File R/miniMulti.R which uses a callback to multitask between the R prompt and a swirl tutorial, using a persistent environment to store data between invocations. Most of its logic is solely for this purpose. For additional functionality it invokes an S3 method, "resume." Methods resume.default and resume.alt are meant to illustrate the multitasking logic itself. Method resume.testMod is meant to illustrate how an extensible architecture for swirl might be organized.

Method resume.testMod implements a finite state (or virtual) machine which could be generalized but is specialized here for testMod4Daphne. It runs a fixed "program" consisting of three "instructions" which in turn present information, capture a user's response, and test and retry if necessary. The three instructions are themselves S3 methods which depend on the class of the active row of the course module. The instruction set is thus extensible. It can be found in R/testModInstr.R.

In the case of questions, user responses must be tested for correctness. Tests appropriate to a given question are given by keyphrases in the module's AnswerTests column. Keyphrases must, somehow, be associated with functions which actually implement the tests. In testMod4Daphne's keyphrases, the test itself was identified by the substring prior to "=" in a keyphrase, and its parameters by the substring following. For extensibility, the substring prior to "=" was made the name of an S3 class and its extraction was hard-coded into the testResponse instruction. Interpretation of test parameters was relegated to the test method for the indicated class.

This architecture is thus extensible in a number of ways.
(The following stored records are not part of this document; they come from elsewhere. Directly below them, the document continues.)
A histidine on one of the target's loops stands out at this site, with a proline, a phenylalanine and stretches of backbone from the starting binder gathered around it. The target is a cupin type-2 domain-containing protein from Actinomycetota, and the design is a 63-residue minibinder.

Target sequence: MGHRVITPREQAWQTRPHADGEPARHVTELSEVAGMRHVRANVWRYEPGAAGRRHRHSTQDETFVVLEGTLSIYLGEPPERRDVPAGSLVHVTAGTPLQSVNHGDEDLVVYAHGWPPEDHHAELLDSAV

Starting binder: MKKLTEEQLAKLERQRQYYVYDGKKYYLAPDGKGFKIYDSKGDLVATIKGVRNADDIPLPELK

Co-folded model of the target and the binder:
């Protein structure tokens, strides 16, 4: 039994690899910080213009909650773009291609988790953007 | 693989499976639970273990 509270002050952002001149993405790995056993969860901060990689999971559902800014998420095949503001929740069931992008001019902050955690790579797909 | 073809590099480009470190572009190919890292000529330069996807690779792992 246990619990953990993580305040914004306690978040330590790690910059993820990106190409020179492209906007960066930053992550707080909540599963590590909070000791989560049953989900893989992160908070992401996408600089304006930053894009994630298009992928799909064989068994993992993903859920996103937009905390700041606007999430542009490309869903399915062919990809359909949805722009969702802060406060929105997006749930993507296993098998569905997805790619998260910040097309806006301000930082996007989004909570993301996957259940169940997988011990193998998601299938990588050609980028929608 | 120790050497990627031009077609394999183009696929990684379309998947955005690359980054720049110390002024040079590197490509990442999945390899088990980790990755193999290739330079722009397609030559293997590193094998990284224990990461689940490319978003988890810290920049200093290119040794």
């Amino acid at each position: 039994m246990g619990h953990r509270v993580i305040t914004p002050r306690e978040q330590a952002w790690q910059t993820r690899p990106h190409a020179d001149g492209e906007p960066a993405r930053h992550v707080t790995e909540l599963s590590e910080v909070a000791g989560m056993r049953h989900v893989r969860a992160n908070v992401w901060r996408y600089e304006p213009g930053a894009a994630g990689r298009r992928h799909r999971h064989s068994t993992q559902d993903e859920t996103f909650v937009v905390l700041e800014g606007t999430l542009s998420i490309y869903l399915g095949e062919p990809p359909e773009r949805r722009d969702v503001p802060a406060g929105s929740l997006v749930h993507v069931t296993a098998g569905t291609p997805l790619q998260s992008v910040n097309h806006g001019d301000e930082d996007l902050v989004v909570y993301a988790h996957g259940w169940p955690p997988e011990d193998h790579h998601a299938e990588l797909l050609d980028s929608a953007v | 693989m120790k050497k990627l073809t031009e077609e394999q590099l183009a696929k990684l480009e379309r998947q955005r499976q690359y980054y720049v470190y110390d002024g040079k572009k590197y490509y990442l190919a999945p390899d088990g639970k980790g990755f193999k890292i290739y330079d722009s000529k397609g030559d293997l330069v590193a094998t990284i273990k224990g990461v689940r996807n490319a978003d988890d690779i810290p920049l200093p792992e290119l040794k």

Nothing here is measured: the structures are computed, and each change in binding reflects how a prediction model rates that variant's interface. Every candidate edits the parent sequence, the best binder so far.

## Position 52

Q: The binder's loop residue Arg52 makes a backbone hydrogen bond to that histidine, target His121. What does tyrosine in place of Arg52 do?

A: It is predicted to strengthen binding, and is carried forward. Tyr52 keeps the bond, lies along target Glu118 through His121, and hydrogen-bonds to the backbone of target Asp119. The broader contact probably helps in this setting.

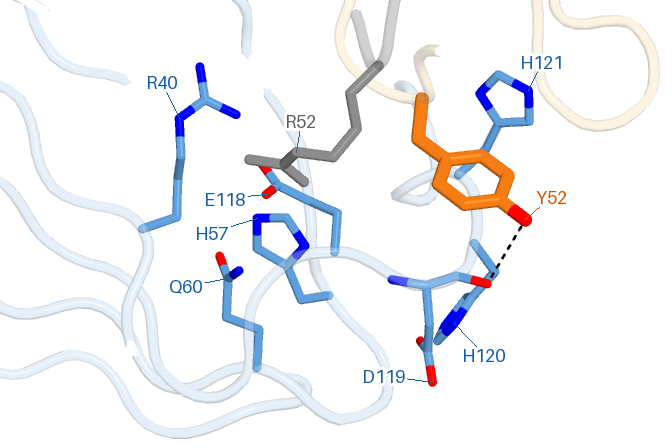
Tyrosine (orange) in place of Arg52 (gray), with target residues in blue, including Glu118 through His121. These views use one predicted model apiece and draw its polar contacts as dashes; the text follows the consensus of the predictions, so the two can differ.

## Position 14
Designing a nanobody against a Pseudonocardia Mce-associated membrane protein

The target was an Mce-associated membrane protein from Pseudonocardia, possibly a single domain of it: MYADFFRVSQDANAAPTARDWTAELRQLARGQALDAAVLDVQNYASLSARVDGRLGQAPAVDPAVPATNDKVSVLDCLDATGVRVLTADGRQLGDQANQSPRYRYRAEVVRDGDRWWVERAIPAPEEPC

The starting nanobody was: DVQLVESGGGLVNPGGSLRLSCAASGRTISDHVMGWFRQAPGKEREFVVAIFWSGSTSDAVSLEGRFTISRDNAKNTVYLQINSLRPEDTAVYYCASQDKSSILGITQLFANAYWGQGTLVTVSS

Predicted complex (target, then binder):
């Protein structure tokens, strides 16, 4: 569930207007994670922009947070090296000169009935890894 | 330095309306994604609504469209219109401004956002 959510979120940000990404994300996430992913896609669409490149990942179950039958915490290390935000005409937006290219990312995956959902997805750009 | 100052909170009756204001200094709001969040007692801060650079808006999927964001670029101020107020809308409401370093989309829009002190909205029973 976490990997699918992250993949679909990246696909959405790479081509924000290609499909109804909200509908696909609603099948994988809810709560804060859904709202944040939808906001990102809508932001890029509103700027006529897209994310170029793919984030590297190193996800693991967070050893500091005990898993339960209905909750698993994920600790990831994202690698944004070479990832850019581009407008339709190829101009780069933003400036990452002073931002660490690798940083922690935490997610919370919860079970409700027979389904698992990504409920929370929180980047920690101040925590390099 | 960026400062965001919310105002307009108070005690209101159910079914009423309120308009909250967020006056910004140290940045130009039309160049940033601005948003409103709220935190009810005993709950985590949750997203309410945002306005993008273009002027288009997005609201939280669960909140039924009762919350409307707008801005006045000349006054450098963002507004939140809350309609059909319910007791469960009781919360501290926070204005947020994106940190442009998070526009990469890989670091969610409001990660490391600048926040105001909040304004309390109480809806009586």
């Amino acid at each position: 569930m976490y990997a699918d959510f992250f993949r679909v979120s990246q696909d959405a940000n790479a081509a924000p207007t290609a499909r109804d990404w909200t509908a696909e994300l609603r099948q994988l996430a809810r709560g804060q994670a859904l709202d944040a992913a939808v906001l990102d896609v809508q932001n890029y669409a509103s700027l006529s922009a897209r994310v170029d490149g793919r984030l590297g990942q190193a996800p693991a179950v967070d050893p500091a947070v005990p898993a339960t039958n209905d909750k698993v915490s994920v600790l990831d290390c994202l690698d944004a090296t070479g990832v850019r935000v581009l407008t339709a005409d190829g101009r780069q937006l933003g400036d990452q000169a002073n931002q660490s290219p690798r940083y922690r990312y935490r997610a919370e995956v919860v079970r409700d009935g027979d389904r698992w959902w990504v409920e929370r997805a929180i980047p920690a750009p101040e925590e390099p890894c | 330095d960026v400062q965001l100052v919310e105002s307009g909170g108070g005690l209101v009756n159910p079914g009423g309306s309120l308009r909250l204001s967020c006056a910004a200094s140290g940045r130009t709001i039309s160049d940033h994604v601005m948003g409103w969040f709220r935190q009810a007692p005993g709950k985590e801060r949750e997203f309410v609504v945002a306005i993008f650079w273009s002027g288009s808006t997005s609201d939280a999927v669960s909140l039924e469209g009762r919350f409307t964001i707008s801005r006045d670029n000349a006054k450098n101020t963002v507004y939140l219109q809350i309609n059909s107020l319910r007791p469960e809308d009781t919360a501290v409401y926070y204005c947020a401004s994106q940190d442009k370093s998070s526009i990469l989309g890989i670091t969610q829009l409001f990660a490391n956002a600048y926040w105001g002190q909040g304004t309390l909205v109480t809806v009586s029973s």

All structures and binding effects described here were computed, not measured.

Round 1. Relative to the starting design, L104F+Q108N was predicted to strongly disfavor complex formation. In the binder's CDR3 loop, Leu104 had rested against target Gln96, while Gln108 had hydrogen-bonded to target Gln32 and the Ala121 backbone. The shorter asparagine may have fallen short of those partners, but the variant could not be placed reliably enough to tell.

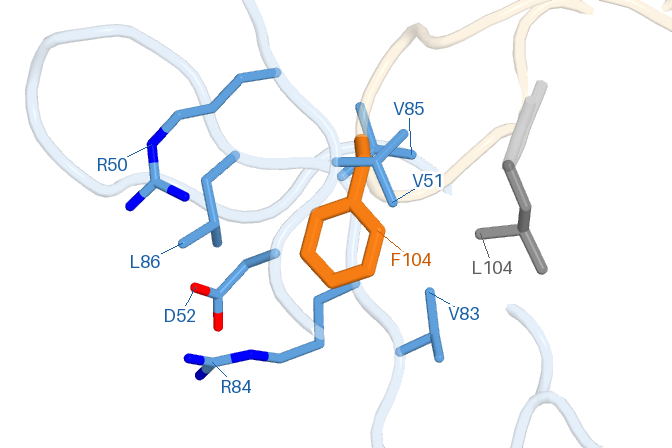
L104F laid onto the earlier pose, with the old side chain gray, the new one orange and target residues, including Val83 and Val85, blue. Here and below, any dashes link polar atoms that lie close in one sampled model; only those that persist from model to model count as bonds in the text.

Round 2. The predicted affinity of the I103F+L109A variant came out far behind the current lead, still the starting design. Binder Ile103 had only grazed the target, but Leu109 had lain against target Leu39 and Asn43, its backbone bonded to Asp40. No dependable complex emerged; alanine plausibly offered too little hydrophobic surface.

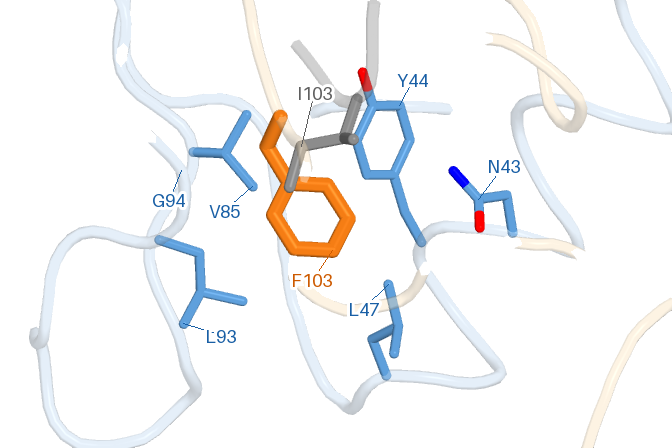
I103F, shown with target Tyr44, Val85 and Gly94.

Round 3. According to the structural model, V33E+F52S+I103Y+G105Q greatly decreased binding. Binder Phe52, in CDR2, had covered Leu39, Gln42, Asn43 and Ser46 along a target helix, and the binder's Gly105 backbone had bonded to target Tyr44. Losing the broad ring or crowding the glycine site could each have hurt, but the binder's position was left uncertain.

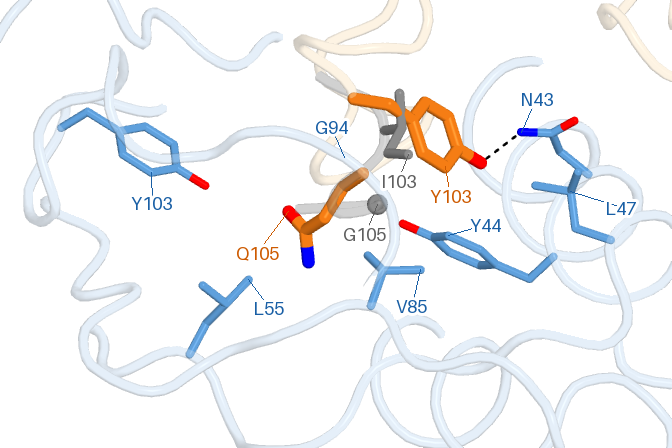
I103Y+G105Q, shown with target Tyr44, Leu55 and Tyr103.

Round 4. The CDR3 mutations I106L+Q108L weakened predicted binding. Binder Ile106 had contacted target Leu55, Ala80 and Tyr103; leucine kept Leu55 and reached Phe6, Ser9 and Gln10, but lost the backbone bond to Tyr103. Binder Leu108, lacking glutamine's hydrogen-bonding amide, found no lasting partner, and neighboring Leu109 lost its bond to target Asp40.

  • New resume methods may be written.
  • For resume methods of the "testMod" variety, the instruction set may be expanded, and the virtual machine's program may be more complex, or dynamically changed.
  • The class structure of module rows need not be hardcoded but made extensible by, e.g., adding a class column to modules.
  • New tests may be added, provided keyphrases and associated test methods conform to a given convention.